Por Carlos Santiago*
Com as mãos marcadas pelo trabalho, rosto sorridente, coração cheio de fé, orgulhoso de ter nascido naquela terra e pela família que construiu, ele acordava todo dia cedinho para contemplar o nascer do sol mais lindo do planeta, sentir o cheiro do rio e da floresta Amazônica. Olhava para o Céu, abria os braços, lembrava de sua vida, agradecia a Deus, nada foi fácil diante das incertezas humanas e das durezas naturais impostas, mas sempre acreditou e praticou o amor, mesmo quando precisava contrariar os malfeitores.
Carmelo Anjoile sabia que a vida não era eterna. Perdeu os pais, os cachorros, os amigos, a sobrinha, o sobrinho, os primos, a irmã e a neta, apesar disso, não abriu mão de viver para servir ao próximo, sempre com paciência e contando histórias alegres. Nunca deixou ninguém sem comer, tinha sempre um cafezinho para oferecer, nem que fosse preciso ficar sem dinheiro, uma vez que o mais importante era ajudar quem precisava de acolhimento e comida.
Quando a ditadura era escuridão, torturas, prisão de políticos, fechamento do Congresso Nacional e mortes de jovens que lutavam pela democracia, ele se filiou ao antigo Movimento Democrático Brasileiro (MDB). Em uma localidade em que o partido dos ditadores reinava, Carmelo Anjoile escolheu a resistência. Chorou de emoção com a morte de Tancredo Neves e com a abertura democrática no País. Era um idealista de boas causas. Quis mudar a qualidade da política, acreditava que ela deveria ser a expressão do bem comum, mas não deu.

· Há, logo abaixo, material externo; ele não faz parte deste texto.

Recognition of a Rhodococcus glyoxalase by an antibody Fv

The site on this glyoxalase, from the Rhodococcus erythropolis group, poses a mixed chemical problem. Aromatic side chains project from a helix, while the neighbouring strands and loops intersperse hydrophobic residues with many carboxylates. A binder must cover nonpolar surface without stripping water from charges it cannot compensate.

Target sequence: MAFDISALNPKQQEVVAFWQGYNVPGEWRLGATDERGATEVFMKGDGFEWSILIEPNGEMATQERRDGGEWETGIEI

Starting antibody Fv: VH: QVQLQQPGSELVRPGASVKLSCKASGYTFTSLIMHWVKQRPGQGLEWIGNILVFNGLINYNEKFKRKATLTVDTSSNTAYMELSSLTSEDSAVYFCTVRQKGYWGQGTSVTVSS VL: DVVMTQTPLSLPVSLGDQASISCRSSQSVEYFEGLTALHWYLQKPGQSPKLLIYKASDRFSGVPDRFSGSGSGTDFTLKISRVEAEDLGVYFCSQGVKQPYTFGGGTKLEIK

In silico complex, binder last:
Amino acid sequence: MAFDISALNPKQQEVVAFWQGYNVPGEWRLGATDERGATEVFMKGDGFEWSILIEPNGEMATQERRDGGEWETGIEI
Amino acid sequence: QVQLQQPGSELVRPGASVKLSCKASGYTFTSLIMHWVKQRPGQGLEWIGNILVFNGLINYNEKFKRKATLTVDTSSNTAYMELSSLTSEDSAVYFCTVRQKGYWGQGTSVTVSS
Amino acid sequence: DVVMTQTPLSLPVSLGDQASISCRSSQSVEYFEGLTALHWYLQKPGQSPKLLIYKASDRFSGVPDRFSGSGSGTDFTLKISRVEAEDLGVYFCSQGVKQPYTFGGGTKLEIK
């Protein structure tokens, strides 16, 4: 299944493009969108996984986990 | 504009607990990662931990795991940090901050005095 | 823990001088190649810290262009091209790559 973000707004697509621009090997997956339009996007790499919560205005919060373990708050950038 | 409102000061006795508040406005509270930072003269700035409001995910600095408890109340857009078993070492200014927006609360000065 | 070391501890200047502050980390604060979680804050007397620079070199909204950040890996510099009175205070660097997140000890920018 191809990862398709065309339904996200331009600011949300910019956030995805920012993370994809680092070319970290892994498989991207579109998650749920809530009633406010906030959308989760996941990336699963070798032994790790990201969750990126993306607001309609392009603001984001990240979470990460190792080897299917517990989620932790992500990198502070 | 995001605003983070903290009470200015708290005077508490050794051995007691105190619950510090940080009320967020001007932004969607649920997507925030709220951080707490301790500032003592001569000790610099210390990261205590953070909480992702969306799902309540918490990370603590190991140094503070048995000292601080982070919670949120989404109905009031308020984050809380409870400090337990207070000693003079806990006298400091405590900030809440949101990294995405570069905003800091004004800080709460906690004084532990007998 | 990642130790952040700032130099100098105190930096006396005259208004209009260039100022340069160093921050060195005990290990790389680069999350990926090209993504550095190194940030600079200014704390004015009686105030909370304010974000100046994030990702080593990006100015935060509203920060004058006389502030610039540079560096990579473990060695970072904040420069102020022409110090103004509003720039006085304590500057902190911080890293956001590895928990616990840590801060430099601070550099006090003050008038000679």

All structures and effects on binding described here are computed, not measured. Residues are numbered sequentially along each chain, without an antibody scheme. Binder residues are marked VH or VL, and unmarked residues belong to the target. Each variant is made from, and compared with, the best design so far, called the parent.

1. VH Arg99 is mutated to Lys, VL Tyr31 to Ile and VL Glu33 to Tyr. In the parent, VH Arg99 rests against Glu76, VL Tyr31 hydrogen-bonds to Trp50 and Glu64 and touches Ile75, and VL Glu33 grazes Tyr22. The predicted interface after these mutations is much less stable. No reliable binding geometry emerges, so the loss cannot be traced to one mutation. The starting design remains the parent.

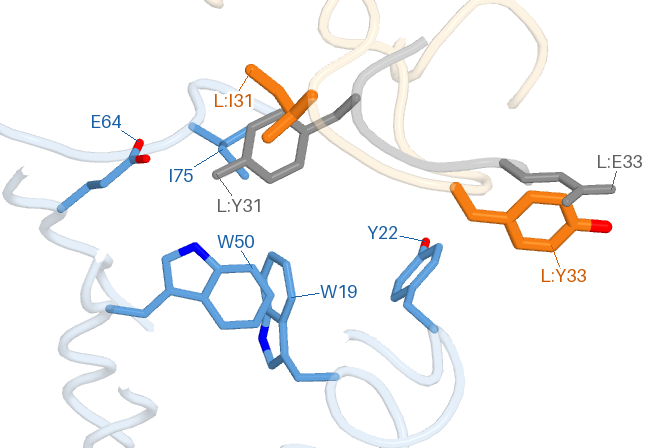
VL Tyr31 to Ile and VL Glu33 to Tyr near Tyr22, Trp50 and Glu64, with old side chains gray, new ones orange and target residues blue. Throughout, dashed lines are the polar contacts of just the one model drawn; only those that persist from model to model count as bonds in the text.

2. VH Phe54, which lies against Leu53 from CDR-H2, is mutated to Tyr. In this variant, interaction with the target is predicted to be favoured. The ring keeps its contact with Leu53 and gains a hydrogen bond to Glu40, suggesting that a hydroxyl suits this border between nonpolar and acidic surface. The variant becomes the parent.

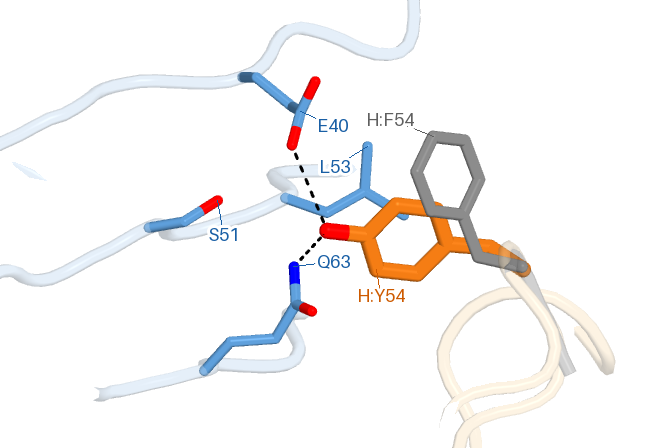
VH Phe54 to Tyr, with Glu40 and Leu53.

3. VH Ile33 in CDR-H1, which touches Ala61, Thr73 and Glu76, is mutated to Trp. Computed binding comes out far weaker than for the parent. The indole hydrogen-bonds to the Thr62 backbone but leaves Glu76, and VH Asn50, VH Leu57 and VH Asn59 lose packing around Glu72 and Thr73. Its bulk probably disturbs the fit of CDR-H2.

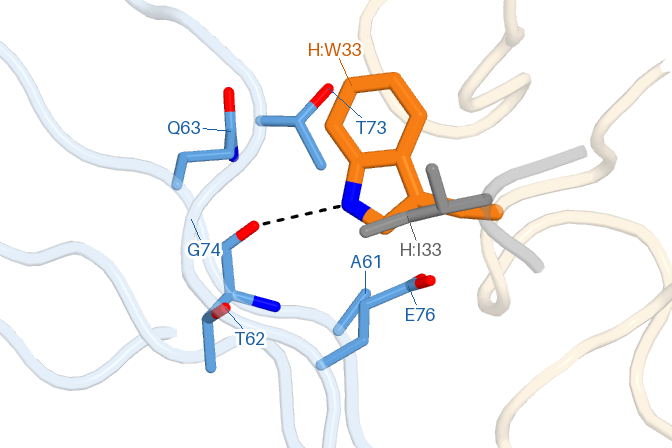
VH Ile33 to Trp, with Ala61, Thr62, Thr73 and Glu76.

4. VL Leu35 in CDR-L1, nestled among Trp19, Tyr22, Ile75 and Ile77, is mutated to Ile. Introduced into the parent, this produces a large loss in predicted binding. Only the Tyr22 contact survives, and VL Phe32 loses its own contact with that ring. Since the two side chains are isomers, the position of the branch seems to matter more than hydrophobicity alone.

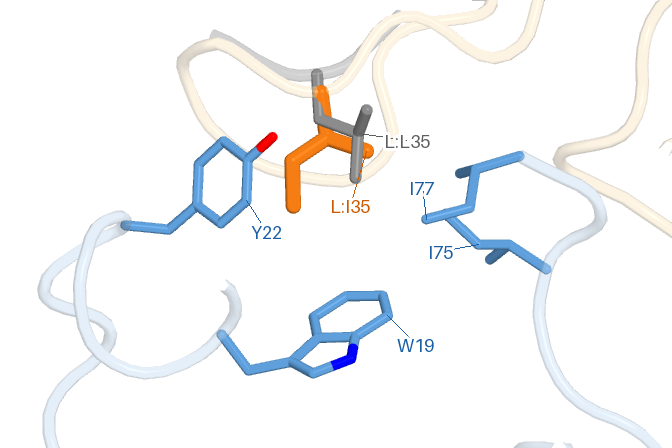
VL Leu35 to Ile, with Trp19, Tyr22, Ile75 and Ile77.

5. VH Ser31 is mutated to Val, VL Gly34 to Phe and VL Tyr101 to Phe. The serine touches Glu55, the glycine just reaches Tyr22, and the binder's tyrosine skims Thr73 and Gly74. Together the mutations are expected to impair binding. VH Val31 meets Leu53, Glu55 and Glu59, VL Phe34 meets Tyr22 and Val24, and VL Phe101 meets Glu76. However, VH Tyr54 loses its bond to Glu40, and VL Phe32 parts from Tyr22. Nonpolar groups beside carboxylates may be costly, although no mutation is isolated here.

E, antes que a péssima política lhe envolvesse, resolveu abrir um cantinho para vender seus peixes, para conversas com os pescadores, com os compadres e comadres, com as pessoas simples, tomar café da tarde e apreciar o pôr do sol, jogar seu dominó e sorri muito abraçado aos netos e netas. Ali era o seu paraíso. Amava viver, acreditava na humanidade. Não agiu contra a natureza e não resistiu a finitude da vida. Apenas viveu para servir e para ser amado.
Os encantados do rio e da floresta foram seus parceiros em aventuras pela sobrevivência. Em sua voz os mistérios das florestas e dos lagos ganhavam dimensão coletiva, depois de uma pescaria e de uma noite dentro da flora amazônica. Nunca deixou de respeitar os horários e dias para acessar os frutos e os peixes, à medida em que acreditava que o seu ser e a natureza eram extensão de Deus.

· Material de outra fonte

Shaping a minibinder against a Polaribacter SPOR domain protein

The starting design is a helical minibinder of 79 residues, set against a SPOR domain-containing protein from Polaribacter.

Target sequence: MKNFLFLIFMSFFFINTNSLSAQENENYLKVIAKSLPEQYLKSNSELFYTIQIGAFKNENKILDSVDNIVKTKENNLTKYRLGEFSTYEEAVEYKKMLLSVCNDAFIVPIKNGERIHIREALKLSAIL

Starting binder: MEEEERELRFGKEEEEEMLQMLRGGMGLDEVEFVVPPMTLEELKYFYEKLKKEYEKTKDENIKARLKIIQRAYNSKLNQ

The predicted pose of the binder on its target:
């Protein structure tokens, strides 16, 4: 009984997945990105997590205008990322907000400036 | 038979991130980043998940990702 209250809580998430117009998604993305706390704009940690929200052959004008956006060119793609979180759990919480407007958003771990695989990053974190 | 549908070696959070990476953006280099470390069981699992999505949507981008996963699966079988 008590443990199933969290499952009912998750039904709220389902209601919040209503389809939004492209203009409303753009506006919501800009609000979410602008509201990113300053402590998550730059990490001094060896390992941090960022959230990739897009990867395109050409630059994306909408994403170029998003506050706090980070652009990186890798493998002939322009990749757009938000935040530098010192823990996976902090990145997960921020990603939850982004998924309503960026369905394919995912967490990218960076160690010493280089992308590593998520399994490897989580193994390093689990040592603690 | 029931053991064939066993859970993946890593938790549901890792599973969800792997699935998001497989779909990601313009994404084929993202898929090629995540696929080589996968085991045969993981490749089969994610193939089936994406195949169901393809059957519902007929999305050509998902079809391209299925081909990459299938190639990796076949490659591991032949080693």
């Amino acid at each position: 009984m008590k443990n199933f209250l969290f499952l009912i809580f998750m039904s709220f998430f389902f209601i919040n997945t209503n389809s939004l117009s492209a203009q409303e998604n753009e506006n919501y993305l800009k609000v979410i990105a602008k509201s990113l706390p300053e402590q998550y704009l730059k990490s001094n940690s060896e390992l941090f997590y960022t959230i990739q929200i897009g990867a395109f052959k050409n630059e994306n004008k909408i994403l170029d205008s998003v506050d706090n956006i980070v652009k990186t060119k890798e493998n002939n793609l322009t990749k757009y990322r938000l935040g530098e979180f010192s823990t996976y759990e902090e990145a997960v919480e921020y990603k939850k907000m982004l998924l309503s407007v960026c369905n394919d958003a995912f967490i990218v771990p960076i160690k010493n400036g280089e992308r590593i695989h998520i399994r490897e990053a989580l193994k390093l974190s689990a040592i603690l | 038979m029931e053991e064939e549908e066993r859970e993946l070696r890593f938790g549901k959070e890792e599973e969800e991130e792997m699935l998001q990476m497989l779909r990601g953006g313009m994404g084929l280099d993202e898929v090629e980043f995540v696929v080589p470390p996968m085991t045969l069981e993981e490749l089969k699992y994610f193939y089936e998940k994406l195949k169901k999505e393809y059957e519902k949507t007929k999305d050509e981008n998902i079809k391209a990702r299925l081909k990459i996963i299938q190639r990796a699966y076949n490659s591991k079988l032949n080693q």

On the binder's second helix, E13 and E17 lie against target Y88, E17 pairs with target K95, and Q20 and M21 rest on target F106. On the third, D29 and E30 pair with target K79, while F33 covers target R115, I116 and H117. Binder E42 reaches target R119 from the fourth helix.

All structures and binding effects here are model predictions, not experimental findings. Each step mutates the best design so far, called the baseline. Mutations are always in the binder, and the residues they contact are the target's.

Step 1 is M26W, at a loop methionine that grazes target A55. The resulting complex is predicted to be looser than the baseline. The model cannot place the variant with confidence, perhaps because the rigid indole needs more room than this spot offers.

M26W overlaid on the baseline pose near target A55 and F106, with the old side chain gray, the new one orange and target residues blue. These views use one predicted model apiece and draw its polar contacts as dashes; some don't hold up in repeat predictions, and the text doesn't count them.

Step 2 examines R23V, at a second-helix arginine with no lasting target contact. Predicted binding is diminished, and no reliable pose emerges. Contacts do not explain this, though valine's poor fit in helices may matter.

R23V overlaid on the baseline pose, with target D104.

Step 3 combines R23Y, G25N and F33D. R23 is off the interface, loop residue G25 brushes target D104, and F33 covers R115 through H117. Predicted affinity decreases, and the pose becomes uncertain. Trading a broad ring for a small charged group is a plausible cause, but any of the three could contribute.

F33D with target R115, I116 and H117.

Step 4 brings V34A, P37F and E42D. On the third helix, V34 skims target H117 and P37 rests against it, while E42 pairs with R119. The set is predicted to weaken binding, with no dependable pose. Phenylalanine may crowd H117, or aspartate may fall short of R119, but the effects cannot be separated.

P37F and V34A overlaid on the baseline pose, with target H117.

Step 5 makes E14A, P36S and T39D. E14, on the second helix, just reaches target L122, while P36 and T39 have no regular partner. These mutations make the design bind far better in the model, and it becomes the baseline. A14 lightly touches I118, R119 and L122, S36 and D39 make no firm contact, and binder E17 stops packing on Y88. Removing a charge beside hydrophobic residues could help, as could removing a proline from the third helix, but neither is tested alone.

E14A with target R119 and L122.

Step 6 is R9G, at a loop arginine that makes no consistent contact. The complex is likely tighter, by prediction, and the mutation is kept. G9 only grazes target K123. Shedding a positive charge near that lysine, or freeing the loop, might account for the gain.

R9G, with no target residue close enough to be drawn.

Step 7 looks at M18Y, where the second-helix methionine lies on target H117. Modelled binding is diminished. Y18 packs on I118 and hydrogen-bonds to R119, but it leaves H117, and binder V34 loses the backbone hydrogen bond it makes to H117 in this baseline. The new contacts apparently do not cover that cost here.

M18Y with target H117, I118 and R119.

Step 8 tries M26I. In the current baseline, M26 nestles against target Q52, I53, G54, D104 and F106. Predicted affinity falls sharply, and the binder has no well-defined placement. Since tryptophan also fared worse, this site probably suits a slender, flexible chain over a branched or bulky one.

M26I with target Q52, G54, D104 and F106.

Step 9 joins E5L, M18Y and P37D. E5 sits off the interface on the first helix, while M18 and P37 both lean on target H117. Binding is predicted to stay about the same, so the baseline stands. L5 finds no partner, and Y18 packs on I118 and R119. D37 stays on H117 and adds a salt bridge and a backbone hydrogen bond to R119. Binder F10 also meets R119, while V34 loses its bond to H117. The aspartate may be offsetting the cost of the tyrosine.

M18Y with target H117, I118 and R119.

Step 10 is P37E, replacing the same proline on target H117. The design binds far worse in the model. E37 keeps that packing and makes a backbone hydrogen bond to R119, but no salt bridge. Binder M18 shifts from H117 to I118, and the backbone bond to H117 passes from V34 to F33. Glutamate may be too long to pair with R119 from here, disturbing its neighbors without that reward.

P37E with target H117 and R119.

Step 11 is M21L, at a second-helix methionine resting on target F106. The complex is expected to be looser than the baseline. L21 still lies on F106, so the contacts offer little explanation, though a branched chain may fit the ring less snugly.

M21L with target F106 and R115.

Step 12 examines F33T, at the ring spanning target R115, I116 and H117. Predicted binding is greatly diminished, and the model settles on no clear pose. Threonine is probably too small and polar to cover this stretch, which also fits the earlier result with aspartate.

Católico devoto, mariano praticante, coordenador de pastorais e ministro da Palavra. Reservava um dia para visitar os enfermos e conduzia o programa de evangelização na rádio comunitária. Conhecia todos os cânticos do padre Zezinho. Lia os versículos bíblicos. Pregava as palavras de Jesus Cristo. Viveu como um discípulo dele. O seu Jesus não bajulava os poderosos, não enriquecia à custa da miséria de pessoas e não justificava guerra. Cristo seria também o maior filósofo que existiu.
Ele não foi um santo, como humano tinha defeitos, o maior, eu aponto, estava na decisão de amar o Flamengo. Por meio do rádio, da televisão ou via internet, não deixava de acompanhar os jogos do clube carioca. Um cronista detalhista depois dos jogos. A camisa rubro-negra foi o seu manto em casa e no cantinho de trabalho. Eu defendia que ele fosse vascaíno, mas ninguém é tão perfeito, pois “uma vez flamengo, sempre flamengo”.
Chorou com os nascimentos dos filhos e das filhas, cuidava da esposa como um escultor de belas artes. Antes de partir para o paraíso celeste que acreditava, desejou ficar próximo de sua falecida mãe e de seu pai, na terra que ele amou, trabalhou nela e por ela.
No dia do seu velório a cidade parou. Uma multidão de pessoas queria se despedir dele. Naqueles momentos, nas cerimônias de adeus, o povo demonstrou a grandeza de Carmelo Anjoile, um homem que viveu como discípulo de Jesus Cristo e provou que amar o próximo durante toda vida, tem muito valor.
*Sociólogo, Cientista Político e Advogado.